## [Assignment]
Look below for the line with "Glutamate 20 to leucine near"; begin the copy there and stop after the line with "3. Is glutamine", keeping the text exact and the pictures out.
=== Section Start ===
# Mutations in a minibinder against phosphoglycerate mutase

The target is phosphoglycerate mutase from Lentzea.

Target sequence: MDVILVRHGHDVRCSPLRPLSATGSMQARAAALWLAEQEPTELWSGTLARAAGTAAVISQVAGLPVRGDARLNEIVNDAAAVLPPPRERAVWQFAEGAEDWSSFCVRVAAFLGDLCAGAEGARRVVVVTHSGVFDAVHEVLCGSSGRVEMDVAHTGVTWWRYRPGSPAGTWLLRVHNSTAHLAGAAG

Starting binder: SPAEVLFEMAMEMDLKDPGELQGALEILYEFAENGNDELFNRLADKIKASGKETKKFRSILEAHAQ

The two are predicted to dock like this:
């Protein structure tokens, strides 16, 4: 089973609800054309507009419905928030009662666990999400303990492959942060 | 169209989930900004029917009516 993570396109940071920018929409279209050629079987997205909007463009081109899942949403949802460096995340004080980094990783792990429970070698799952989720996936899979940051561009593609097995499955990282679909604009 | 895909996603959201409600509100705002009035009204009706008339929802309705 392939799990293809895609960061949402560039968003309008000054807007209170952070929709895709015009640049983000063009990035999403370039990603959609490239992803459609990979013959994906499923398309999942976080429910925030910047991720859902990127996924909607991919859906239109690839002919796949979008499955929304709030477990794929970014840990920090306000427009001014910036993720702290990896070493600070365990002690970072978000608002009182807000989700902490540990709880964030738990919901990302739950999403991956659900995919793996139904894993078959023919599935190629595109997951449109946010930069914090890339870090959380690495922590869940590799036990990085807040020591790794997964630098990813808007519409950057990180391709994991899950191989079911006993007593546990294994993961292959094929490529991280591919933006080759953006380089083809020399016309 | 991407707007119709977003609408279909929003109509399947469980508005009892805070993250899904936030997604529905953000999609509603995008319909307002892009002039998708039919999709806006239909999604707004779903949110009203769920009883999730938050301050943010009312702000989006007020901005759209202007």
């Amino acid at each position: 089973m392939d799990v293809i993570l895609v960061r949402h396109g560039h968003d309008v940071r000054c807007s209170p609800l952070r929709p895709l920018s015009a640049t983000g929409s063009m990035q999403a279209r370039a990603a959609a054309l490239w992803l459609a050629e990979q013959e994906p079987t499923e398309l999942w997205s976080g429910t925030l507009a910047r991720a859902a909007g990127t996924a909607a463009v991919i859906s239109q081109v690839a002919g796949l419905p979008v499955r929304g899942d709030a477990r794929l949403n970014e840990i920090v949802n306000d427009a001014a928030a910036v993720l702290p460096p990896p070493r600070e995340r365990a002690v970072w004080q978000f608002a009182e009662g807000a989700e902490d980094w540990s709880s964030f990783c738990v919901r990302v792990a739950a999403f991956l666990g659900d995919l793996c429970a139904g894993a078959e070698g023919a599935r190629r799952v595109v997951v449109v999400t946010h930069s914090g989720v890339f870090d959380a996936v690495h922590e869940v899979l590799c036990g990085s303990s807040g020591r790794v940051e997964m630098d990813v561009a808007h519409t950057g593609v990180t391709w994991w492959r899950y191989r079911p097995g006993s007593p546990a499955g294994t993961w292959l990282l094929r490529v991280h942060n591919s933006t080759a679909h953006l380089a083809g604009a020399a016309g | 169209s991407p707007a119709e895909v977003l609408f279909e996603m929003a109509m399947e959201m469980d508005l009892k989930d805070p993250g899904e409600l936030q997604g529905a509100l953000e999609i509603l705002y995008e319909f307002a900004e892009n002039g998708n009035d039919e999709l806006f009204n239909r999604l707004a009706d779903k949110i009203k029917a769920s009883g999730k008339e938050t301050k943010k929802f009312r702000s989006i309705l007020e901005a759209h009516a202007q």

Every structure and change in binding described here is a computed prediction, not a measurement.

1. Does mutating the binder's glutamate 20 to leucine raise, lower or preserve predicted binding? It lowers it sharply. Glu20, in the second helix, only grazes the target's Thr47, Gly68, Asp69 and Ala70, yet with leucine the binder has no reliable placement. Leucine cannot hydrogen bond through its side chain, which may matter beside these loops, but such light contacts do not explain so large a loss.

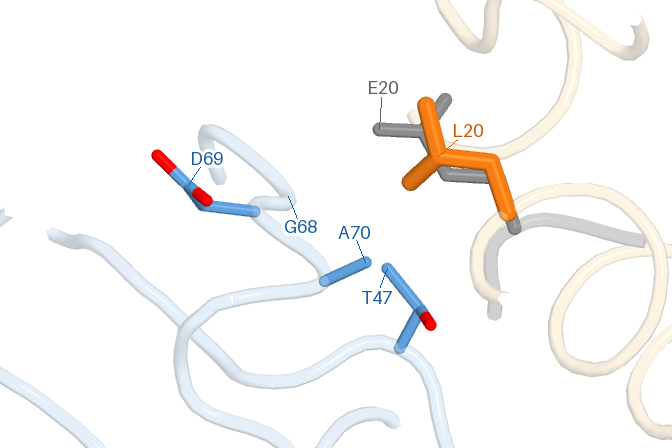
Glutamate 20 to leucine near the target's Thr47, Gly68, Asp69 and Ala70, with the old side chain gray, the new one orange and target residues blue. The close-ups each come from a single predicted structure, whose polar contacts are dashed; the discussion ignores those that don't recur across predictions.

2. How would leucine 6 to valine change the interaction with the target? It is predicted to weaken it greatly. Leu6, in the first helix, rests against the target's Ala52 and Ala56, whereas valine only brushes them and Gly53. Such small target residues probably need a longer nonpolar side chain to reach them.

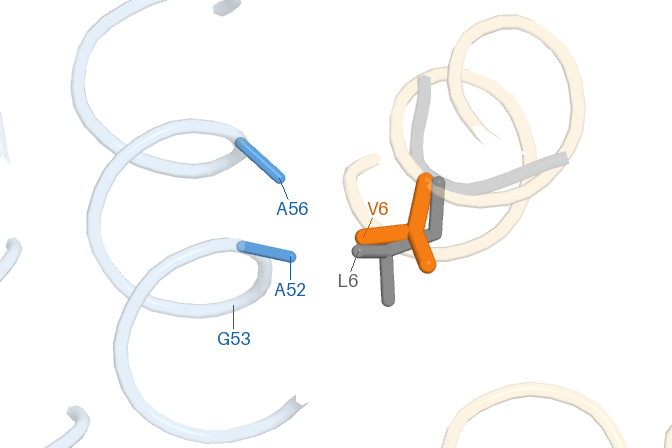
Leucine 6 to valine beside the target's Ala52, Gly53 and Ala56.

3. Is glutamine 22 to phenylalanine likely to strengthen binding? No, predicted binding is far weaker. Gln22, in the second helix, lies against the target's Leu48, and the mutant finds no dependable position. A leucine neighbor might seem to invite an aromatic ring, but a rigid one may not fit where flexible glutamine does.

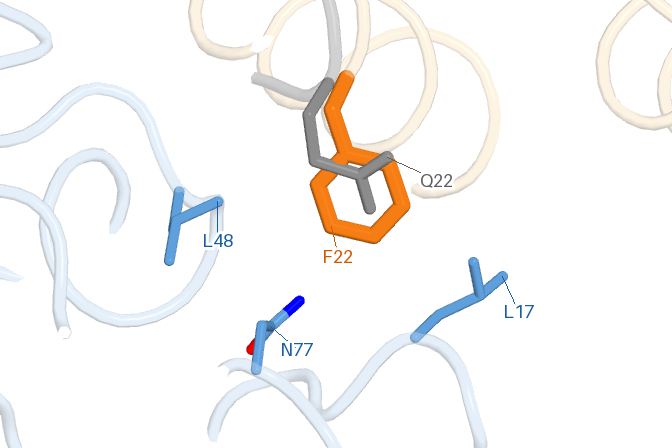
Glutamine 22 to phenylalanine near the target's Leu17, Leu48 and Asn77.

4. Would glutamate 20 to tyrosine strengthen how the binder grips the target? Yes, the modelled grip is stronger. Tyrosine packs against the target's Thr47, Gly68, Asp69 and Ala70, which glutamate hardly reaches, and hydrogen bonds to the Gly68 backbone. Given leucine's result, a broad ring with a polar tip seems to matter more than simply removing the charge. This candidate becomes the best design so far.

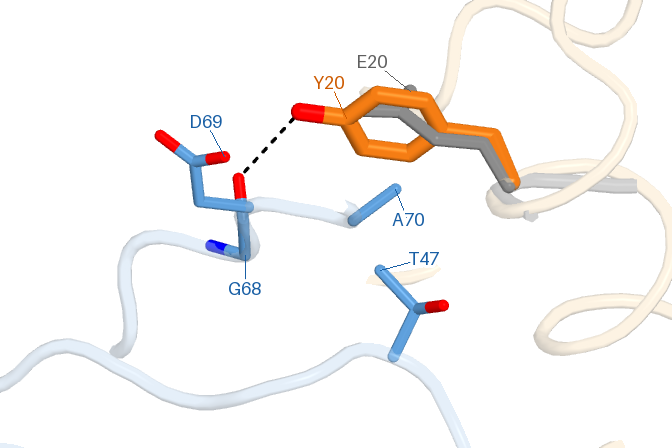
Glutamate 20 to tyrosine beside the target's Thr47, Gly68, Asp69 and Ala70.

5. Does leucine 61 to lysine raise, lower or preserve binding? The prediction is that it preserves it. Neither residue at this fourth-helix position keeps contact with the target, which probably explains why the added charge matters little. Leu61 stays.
=== Section End ===
## [Written response]
Glutamate 20 to leucine near the target's Thr47, Gly68, Asp69 and Ala70, with the old side chain gray, the new one orange and target residues blue. The close-ups each come from a single predicted structure, whose polar contacts are dashed; the discussion ignores those that don't recur across predictions.

2. How would leucine 6 to valine change the interaction with the target? It is predicted to weaken it greatly. Leu6, in the first helix, rests against the target's Ala52 and Ala56, whereas valine only brushes them and Gly53. Such small target residues probably need a longer nonpolar side chain to reach them.

Leucine 6 to valine beside the target's Ala52, Gly53 and Ala56.

3. Is glutamine 22 to phenylalanine likely to strengthen binding? No, predicted binding is far weaker. Gln22, in the second helix, lies against the target's Leu48, and the mutant finds no dependable position. A leucine neighbor might seem to invite an aromatic ring, but a rigid one may not fit where flexible glutamine does.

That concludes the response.